For Rosa Falcón it was “inhumane” to see hundreds of migrants sleeping on the streets of the US city of El Paso, Texas, with temperatures down to below zero, so one night she decided to give a family shelter in her own home. And she hasn’t stopped since then.
“With everything they have experienced, leaving them adrift like this, on the street, seems illogical and inhuman to me,” Falcón said during one of his now customary nightly rounds through the center of the city, a neighbor of the Mexican Ciudad Juárez, that accumulates decades of history and migratory tradition.
More than 53,000 migrants turned themselves in to border authorities in this sector of the border in October alone, an increase of 280% compared to the same month last year, and the largest increase in the entire southern border of the United States.
Many arrive barely wearing anything, wet or dirty after crossing the Darien jungle in Panama or the Rio Grande, which separates Mexico from the United States. And in El Paso, while they search for a way to buy tickets to go to other cities, they face freezing temperatures in this precarious way, even having to sleep on the street.
“Your heart breaks, especially when there are children,” says Falcón, a teacher at a school who at night has built a support network with other volunteers and local churches.
“Abbott buses”
A migratory peak was registered in the last days, which led the mayor, Oscar Leeser, to decree a state of emergency to expedite resources.
On Saturday night, after the announcement, a bus arrived at the bus terminal in downtown El Paso, a frequent stop for migrants with few resources seeking to continue on their way to other cities.
“Those who do not have tickets until tomorrow can come with us,” said a municipal official as they got off the bus, who explained that they would be taken to a hotel to sleep under the state of emergency.

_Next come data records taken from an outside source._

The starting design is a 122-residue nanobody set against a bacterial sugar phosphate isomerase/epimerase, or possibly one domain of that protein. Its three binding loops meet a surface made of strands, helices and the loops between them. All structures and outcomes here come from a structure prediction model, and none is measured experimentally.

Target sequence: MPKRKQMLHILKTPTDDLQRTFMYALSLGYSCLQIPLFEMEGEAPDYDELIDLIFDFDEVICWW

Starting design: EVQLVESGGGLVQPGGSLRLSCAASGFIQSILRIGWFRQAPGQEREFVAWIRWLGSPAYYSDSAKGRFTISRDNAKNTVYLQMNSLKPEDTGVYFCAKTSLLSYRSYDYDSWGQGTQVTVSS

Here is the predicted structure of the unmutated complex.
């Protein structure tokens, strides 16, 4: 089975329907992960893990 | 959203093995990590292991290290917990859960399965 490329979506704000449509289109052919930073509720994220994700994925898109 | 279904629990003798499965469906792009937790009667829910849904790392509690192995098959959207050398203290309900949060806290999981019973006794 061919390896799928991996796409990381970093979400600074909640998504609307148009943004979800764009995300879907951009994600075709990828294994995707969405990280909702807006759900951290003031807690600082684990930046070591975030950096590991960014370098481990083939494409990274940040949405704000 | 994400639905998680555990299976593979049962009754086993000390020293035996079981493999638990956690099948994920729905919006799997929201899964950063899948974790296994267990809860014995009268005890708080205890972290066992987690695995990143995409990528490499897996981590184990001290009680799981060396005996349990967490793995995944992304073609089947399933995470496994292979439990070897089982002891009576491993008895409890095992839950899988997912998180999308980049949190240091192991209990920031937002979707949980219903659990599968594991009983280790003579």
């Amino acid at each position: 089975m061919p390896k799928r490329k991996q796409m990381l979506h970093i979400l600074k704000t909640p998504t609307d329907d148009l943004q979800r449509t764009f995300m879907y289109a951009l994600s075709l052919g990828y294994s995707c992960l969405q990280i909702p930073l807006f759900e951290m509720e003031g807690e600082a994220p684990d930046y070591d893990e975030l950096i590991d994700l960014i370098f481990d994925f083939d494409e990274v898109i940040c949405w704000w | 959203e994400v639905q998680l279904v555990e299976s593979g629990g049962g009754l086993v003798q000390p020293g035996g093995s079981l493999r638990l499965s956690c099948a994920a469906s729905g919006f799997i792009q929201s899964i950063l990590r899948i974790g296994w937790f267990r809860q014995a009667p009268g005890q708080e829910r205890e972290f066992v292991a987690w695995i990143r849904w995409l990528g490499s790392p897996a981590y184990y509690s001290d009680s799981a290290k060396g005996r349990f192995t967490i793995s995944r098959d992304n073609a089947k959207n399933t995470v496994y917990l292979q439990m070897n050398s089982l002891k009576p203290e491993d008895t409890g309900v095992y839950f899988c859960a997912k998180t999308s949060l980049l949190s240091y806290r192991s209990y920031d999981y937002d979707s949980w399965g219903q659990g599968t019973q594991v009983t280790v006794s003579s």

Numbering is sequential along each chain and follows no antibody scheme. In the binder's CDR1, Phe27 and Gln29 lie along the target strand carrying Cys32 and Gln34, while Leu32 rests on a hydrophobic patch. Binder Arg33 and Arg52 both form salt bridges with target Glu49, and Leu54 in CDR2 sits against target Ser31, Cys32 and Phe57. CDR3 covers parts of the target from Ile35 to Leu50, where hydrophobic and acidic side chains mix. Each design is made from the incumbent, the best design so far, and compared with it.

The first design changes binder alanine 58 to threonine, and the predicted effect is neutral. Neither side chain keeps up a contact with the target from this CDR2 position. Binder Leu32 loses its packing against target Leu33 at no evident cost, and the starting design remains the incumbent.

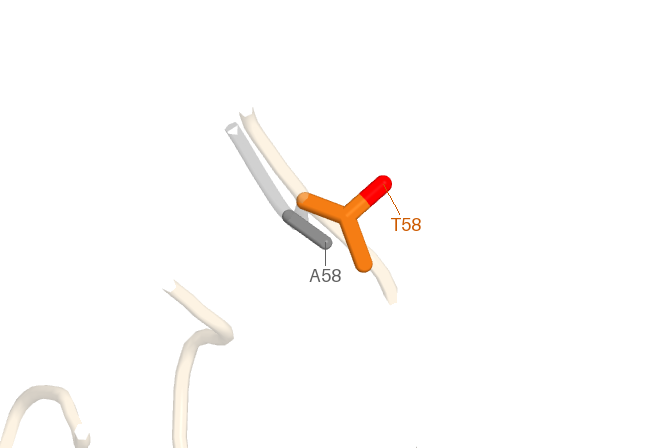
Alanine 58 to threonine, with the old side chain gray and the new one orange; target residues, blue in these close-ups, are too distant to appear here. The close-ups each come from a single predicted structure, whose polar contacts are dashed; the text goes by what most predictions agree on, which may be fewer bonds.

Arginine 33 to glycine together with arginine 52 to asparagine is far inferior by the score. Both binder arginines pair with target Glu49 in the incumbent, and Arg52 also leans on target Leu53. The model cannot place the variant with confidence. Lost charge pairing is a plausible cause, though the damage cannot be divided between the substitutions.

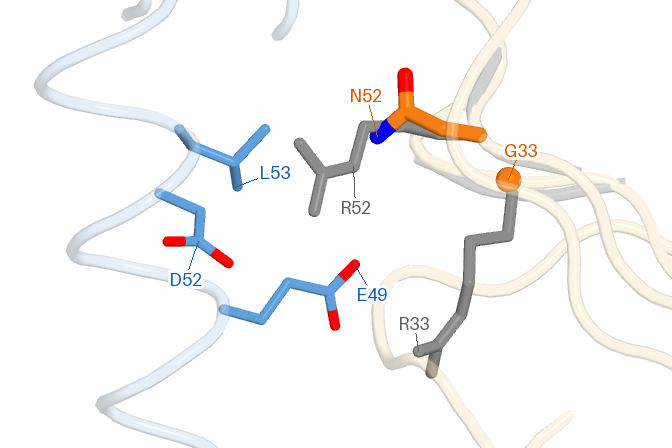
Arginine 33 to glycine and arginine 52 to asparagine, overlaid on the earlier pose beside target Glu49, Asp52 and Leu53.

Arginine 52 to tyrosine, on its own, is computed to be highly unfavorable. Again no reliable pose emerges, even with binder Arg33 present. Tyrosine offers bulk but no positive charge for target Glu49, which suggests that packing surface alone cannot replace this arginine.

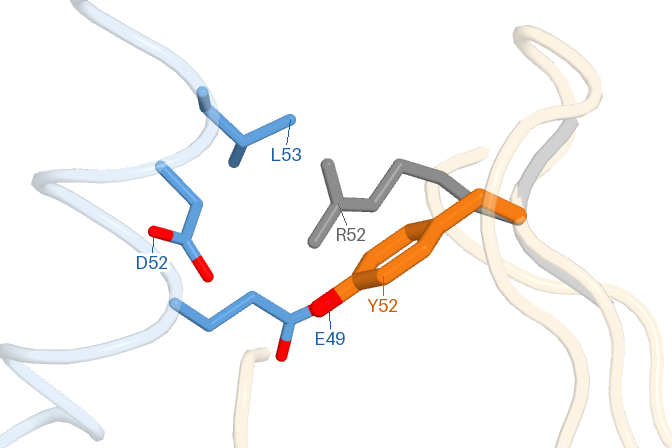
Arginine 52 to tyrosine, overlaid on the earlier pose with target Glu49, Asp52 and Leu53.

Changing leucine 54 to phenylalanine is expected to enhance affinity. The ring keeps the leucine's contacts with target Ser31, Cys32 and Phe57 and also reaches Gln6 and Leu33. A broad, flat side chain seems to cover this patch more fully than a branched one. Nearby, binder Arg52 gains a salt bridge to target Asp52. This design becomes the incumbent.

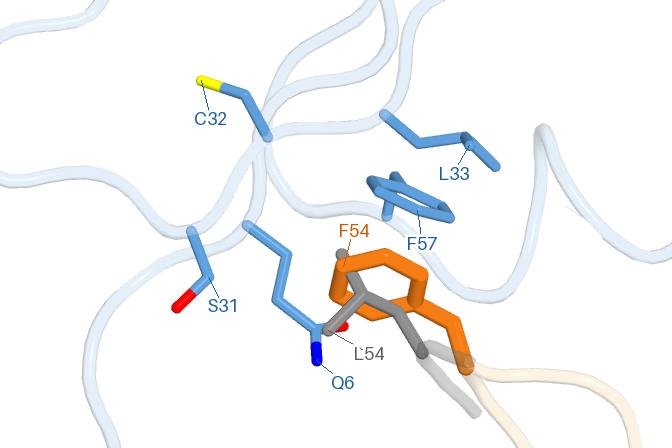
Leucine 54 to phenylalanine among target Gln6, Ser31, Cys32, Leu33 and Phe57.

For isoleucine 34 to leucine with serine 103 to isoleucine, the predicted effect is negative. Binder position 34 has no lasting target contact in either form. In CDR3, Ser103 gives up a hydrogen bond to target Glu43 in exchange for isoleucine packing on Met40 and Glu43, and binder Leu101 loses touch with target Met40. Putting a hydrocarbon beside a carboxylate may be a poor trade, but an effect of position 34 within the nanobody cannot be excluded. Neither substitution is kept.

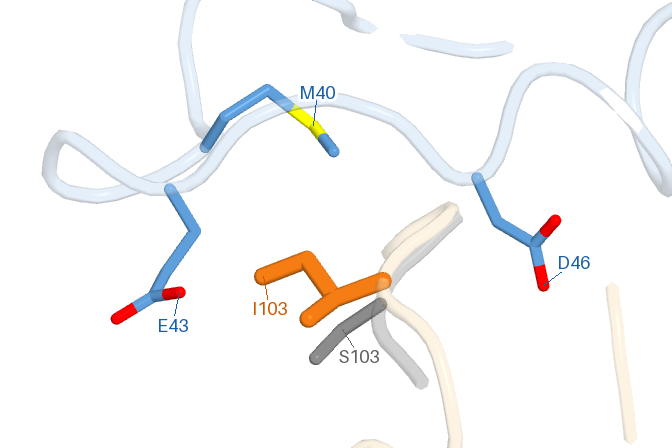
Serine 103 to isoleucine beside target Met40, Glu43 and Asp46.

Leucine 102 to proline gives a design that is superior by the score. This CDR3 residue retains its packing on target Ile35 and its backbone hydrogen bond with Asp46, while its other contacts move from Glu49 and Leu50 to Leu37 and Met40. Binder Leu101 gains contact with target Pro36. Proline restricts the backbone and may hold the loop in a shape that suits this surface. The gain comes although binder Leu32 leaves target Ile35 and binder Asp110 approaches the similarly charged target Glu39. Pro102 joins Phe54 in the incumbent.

But many migrants watched, immobile, afraid. “We have heard so many things,” said Santiago, a 23-year-old Colombian. “How can we trust? What if they take us to another state?” added the young man who says he left his country due to the economic situation.
“These are not the bad buses,” another volunteer tells them, who does not give her name, but offers blankets, masks and guidance.
“They are afraid, they don’t want to get on Abott’s buses,” the young woman explained to AFP, referring to the Texas governor, Republican Greg Abbott, who promoted the transfer of migrants by land to other states without properly clarifying the conditions of the bus. travel.
Fear was stronger than the cold and few accepted the offer.
“I’ve been through so much already. What’s more a cold night? I am very afraid to get on a bus ”, insisted Santiago, who is waiting at the terminal for a consignment from his family to buy a ticket to Lowell, Massachusetts, his final destination almost 4,000 km from El Paso.